宋云天倚在桥洞的阴影里,面前是一堵看似寻常的石壁,长满了青苔。
咯吱——
石壁从中间裂开了缝隙,露出后面深不见底的漆黑甬道。
宋云天没说什么,跟著黑影人,走了进去。
甬道之內,伸手不见五指,脚下的石阶一路向下。
不知走了多久,眼前才豁然开朗。
尽头是一座宏伟的地下殿堂,穹顶之上,镶嵌著无数拳头大小的夜明珠,將殿內照得亮如白昼。

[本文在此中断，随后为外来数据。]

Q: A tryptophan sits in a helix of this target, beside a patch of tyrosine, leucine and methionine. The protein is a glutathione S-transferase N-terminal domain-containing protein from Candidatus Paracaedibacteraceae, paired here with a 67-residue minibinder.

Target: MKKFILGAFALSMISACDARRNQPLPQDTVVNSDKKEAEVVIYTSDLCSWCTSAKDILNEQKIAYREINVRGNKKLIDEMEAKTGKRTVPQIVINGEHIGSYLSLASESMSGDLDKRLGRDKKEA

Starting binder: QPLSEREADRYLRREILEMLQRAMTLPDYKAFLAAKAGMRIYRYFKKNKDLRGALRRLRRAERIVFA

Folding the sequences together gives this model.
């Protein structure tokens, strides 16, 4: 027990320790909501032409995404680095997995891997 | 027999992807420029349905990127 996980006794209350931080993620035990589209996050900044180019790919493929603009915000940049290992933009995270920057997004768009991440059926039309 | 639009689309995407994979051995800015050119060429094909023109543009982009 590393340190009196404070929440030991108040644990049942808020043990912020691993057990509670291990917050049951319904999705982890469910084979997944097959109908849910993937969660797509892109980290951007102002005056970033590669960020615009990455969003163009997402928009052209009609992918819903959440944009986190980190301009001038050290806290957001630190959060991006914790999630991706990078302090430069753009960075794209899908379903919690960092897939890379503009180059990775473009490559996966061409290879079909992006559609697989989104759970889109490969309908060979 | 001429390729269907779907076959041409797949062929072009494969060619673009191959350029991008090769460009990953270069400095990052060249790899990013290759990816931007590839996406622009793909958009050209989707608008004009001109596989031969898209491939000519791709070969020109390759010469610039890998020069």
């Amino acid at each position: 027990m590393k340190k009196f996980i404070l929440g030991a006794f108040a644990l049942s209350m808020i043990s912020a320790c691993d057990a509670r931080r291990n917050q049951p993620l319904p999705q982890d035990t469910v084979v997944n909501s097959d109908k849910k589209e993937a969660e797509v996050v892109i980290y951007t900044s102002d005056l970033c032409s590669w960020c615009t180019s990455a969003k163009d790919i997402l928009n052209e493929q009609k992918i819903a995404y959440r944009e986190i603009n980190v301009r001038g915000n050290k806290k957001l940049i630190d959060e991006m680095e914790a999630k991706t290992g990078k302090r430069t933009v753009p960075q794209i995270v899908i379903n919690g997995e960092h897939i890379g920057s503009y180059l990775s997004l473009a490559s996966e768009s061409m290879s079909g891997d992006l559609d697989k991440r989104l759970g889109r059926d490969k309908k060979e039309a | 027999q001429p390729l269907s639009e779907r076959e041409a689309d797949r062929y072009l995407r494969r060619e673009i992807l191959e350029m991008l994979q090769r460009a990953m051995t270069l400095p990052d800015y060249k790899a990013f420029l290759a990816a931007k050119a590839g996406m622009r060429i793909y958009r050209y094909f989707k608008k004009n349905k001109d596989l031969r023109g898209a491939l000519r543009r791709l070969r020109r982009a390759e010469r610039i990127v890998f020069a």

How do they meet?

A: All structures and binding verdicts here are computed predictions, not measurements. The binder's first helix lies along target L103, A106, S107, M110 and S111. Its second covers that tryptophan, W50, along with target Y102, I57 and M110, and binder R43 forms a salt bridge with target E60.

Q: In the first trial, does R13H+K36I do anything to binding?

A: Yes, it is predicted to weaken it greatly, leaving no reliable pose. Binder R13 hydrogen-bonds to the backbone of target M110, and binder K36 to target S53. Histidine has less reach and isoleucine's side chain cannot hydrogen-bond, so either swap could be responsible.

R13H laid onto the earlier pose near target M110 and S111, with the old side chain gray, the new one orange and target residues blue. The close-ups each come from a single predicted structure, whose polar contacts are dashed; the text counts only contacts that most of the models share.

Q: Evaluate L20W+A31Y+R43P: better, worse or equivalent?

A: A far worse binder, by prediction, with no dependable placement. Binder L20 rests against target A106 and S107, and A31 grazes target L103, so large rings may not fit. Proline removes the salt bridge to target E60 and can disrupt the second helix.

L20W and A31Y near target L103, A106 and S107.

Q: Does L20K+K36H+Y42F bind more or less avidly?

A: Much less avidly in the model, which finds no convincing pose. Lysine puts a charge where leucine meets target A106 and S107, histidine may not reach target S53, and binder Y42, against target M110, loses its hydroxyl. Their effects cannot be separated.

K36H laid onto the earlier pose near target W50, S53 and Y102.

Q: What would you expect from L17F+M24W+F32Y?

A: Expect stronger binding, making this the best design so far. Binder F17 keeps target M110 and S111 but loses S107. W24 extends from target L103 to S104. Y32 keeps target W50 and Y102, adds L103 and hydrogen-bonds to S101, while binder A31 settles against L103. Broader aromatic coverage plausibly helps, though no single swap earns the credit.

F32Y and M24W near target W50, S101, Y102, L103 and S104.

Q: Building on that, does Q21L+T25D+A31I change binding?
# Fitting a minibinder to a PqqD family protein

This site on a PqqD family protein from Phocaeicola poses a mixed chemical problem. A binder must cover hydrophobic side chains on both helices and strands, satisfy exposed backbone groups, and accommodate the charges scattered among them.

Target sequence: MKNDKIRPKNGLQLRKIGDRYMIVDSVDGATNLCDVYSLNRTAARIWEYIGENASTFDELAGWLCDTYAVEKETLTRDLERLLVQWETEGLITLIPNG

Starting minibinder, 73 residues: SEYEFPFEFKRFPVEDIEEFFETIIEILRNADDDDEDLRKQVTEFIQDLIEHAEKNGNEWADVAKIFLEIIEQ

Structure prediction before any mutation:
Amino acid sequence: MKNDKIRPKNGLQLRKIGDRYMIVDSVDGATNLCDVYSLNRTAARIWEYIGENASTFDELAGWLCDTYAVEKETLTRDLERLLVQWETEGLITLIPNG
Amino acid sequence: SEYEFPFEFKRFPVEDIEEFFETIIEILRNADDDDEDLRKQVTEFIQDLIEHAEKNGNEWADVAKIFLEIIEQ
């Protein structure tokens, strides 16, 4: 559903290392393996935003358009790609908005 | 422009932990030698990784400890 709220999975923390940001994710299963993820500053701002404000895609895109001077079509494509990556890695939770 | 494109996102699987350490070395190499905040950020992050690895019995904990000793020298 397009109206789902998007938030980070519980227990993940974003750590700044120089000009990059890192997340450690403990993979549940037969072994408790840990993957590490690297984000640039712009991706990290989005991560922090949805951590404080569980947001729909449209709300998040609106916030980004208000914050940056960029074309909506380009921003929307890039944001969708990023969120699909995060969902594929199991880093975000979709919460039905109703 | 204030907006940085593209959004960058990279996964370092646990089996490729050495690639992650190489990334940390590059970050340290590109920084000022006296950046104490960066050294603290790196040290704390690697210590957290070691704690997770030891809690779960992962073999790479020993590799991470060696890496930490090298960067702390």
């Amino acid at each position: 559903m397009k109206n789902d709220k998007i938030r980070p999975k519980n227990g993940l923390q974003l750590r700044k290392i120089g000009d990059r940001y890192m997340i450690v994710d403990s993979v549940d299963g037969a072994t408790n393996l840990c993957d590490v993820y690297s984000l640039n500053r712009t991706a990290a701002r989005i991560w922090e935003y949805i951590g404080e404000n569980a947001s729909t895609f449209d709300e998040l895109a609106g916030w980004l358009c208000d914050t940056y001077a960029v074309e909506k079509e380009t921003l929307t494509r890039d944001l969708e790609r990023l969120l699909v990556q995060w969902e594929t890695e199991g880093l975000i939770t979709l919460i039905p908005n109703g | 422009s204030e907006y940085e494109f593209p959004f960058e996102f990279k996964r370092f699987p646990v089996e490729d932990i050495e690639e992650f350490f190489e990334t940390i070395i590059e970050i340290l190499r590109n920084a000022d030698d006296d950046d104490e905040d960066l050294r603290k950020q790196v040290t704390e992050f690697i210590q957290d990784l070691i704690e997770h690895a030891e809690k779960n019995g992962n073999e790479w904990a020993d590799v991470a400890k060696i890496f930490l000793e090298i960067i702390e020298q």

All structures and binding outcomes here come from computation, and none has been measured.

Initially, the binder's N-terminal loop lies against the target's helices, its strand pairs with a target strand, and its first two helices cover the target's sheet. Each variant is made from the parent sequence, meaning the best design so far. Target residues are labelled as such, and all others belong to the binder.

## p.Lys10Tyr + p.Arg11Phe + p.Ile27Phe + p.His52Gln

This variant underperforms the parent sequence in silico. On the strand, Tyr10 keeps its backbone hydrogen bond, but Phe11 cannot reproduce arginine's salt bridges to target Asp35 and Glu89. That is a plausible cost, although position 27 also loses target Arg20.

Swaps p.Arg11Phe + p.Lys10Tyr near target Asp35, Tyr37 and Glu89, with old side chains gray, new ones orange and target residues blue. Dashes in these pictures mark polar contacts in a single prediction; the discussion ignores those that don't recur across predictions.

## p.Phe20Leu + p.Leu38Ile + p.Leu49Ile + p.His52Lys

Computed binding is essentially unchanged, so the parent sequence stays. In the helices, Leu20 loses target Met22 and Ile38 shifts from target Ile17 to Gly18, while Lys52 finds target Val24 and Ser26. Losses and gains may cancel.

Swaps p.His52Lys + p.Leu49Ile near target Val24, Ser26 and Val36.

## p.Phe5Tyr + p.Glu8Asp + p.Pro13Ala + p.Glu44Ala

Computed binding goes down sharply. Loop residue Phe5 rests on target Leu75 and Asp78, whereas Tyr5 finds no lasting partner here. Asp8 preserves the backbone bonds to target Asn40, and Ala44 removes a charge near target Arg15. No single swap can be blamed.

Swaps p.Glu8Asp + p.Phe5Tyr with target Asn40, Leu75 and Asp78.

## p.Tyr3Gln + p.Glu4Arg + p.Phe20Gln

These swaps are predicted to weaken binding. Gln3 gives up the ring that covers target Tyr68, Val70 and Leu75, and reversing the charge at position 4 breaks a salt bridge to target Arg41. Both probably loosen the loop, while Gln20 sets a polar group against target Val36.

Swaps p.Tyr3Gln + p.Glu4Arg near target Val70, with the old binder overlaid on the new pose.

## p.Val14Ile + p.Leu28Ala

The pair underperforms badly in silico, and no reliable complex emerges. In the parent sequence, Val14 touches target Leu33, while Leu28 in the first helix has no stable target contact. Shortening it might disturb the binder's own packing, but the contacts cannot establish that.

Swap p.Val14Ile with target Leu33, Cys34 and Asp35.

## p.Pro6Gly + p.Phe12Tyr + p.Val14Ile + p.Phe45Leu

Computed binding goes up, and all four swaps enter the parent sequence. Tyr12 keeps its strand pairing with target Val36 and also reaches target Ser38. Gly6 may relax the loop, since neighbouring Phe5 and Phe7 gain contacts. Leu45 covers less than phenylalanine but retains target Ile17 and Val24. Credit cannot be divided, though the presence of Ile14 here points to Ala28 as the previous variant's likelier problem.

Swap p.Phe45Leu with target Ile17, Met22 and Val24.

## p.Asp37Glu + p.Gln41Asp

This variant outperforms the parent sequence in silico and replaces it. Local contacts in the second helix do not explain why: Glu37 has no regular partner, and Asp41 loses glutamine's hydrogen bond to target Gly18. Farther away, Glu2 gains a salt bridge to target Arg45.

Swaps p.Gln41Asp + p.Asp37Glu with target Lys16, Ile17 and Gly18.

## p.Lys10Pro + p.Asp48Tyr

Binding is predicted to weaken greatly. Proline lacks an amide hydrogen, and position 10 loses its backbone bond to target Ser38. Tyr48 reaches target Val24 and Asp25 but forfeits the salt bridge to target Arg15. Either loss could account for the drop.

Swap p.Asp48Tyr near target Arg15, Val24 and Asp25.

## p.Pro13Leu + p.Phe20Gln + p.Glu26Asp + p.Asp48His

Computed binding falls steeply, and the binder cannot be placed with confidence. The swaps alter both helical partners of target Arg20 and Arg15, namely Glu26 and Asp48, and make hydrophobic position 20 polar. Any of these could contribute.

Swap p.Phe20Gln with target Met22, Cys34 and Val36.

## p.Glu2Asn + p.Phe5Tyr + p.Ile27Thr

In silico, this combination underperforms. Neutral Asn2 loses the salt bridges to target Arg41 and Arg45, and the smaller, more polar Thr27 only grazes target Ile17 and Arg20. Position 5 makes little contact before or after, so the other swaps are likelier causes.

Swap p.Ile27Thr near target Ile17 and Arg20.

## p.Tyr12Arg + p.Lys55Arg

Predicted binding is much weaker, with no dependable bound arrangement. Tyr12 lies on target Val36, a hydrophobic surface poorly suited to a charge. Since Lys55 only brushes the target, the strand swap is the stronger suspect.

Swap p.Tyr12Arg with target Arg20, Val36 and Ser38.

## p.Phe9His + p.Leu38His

正中央,是一方由整块黑曜石打磨而成的圆形高台,台面光滑如镜,倒映著穹顶的微光。
高台四周,环坐著五道身影,皆是鬚髮皆白的老者,气息渊渟岳峙。
宋云天解下斗笠,隨手扔在地上,露出一张带著几分桀驁的脸。
其中一名脸型瘦削,鹰鉤鼻的老者率先开了口,声色俱厉:
“宋云天,你可知罪?”
“何罪?”
鹰鉤鼻老者猛地一拍扶手:
“烛仙为祸京城,司里命你出手剷除,有『解骨刀』,你为何失手!”
宋云天脸上露出一抹讥讽的笑意,语气却很平淡:
“理由很简单,我不想再付『代价』了。”
他解下腰间的长刀,哐当一声,扔在了檯面上。
“在座的各位,若有谁想为民除害,还京城一个朗朗乾坤。”
“这『解骨刀』,拿去用便是了。”
“使用这刀的代价,相信各位也清楚。”
“我在南边,封了两只祟,救了八十万百姓。代价是我爹娘没了。”
“如今,我只剩下了刚出世的孩儿,和苦等了我数月的髮妻……我是个俗人,只想过日子。”
“对了,还要提醒各位。”
“若想动用此刀,最好要入了『十殿阎罗』,否则,代价加倍。不知在座的几位,有谁做好了准备?”
殿內,陷入了沉寂。
五名老者皆是脸色铁青。
他们位高权重,子孙满堂,谁愿为了个虚无縹緲的“天下太平”,搭上自家人的性命?
过了许久,还是那鹰鉤鼻老者开了口,语气却是软了几分,试图用大义来压人:
“我等知你心中有怨。但你身为天阶夜卫,当以天下苍生为己任,岂能因一己之私,置满城百姓的安危於不顾?”
宋云天像是听到了天大的笑话:
“天下苍生?说得好听。京城如今这两只祟,杀的,可有一个好人?”
“我倒觉得,在座的各位,心里怕得很吶。身正不怕影子斜。若是没做过亏心事,又何须害怕?”
“莫非,各位都是心里有鬼,才急著將这两只祟除之后快?”
“你们安坐京城,锦衣玉食,怕是早已忘了城外的世界是何等光景。南方百姓之苦,你们不曾见过,自然也无法体会。”
“如今『祟』现京城,倒也未必是件坏事,至少,能让各位切身体会一番,何为……人间炼狱。”
一番话,已是形同撕破脸皮,无礼至极。
殿內的气氛凝重到了极点。
但,无人再出言反驳。
宋云天是靖夜司百年来不世出的天才,年纪轻轻,便已臻至“十殿阎罗”之境,更是开了三门。
这么一尊杀神,还要指望他继续为靖夜司出力,谁也不想逼他站到了对立面去。